Casi en la misma medida, hay virtudes españolas que les sientan muy bien a los americanos, y que alimentan ese amor incondicional de muchos de ellos hacia nuestro país: una cierta sensualidad en el disfrute de la vida, una mayor fluidez entre los placeres y las obligaciones, una riqueza de afectividades que les sirven para mitigar una entrega excesiva al trabajo, a la competitividad, al individualismo. En Estados Unidos un español aprende a tomar conciencia de la responsabilidad personal en el cumplimiento del trabajo y de los derechos y los deberes cívicos, no en las abstracciones verbosas de la política o de la ideología, sino en la inmediatez de la vida práctica. También aprende algo que varios siglos de ortodoxia católica obligatoria, aislamiento y absolutismos políticos nos hace muy difícil aceptar en la práctica: que las ideas, las creencias y las costumbres de otros son tan legítimas como las nuestras, sin más límites que los del imperio de la ley, que está hecha de unos cuantos acuerdos básicos, tan sagrados como las innumerables diferencias que amparan.

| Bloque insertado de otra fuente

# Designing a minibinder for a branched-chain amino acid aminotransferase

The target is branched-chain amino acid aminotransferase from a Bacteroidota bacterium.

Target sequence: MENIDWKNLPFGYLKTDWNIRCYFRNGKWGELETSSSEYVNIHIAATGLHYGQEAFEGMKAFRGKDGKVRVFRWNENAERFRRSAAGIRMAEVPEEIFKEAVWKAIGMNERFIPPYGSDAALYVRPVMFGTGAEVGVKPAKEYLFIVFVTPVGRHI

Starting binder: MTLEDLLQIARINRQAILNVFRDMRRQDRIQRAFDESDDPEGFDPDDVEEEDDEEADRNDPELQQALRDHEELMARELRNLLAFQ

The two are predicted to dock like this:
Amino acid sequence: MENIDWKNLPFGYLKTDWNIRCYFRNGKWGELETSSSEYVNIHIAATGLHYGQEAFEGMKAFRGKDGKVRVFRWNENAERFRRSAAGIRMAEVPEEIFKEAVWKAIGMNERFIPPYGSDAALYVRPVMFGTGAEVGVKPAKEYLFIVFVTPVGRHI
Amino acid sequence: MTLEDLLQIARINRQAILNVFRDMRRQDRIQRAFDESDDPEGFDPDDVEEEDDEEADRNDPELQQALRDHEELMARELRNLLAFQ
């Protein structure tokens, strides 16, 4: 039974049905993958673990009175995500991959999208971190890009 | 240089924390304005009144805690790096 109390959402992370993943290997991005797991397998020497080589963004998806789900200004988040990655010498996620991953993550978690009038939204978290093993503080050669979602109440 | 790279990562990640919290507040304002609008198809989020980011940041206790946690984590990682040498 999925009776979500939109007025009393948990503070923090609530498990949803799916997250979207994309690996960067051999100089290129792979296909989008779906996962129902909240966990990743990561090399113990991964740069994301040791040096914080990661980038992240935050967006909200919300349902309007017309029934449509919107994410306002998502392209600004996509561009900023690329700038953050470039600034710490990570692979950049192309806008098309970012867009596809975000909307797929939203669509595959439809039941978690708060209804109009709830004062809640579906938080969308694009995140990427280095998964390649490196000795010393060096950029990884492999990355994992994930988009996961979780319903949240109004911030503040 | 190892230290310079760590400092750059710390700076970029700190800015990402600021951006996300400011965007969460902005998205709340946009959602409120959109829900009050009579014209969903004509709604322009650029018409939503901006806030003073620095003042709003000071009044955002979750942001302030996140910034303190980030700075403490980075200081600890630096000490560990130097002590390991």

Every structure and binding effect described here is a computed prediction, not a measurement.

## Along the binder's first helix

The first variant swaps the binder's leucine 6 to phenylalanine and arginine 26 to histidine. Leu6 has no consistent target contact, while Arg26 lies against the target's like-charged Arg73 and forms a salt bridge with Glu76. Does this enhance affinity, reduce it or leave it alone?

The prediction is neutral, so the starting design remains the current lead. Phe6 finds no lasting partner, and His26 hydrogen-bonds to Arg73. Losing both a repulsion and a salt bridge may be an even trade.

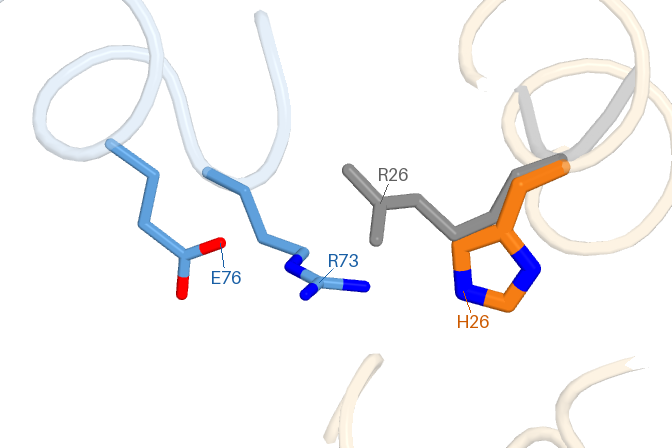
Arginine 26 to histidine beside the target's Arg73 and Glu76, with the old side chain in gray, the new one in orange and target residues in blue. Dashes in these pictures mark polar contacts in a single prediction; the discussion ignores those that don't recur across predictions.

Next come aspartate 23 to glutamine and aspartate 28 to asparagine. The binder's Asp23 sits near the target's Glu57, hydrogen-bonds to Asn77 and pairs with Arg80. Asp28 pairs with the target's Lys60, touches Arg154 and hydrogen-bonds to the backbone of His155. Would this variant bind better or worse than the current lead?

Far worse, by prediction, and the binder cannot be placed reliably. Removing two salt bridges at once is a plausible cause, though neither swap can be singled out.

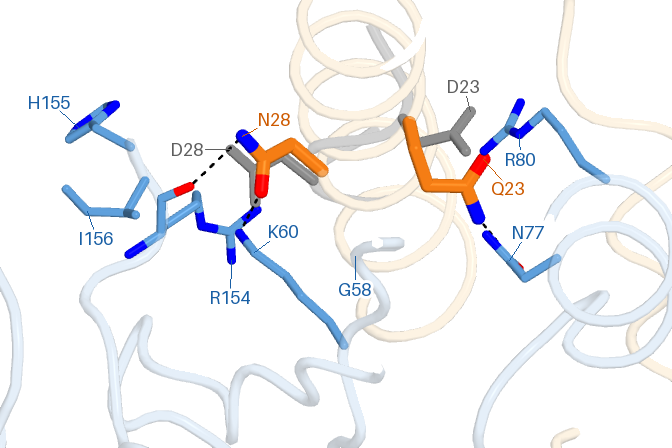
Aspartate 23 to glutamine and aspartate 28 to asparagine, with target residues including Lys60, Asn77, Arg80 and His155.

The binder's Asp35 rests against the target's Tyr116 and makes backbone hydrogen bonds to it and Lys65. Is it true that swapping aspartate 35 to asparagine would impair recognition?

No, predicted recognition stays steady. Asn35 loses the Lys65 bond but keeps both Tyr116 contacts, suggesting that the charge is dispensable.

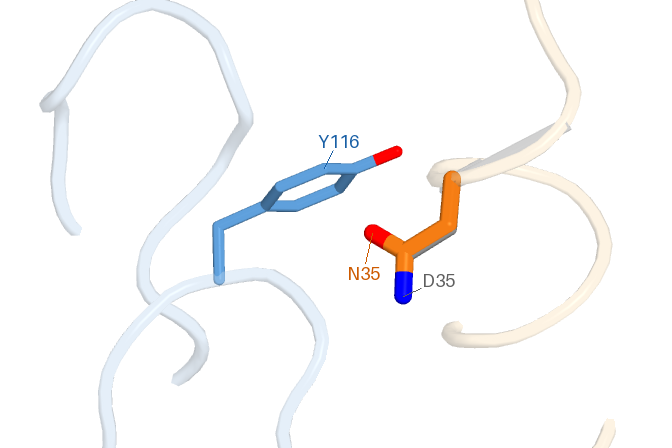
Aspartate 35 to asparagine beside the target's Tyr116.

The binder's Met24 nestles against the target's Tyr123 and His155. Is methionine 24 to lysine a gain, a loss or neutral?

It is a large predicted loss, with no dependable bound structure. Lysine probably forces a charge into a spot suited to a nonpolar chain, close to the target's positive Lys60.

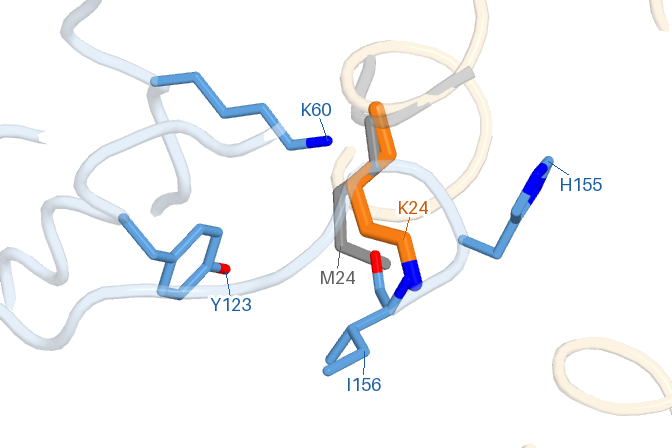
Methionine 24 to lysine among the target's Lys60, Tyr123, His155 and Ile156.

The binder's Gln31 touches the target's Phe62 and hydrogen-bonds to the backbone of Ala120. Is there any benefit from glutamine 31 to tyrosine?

Y en España un americano aprende una cierta dulzura y flexibilidad de la vida, un grado mayor de confianza en lo imprevisto, y en un modelo de organización social en el que algunas instituciones públicas pueden garantizar los bienes básicos de la educación y la salud con más justicia y hasta con más eficacia que la iniciativa privada. Y también aprende a armarse de una paciencia inmensa hacia los lugares comunes que escuchará cada día sobre su país.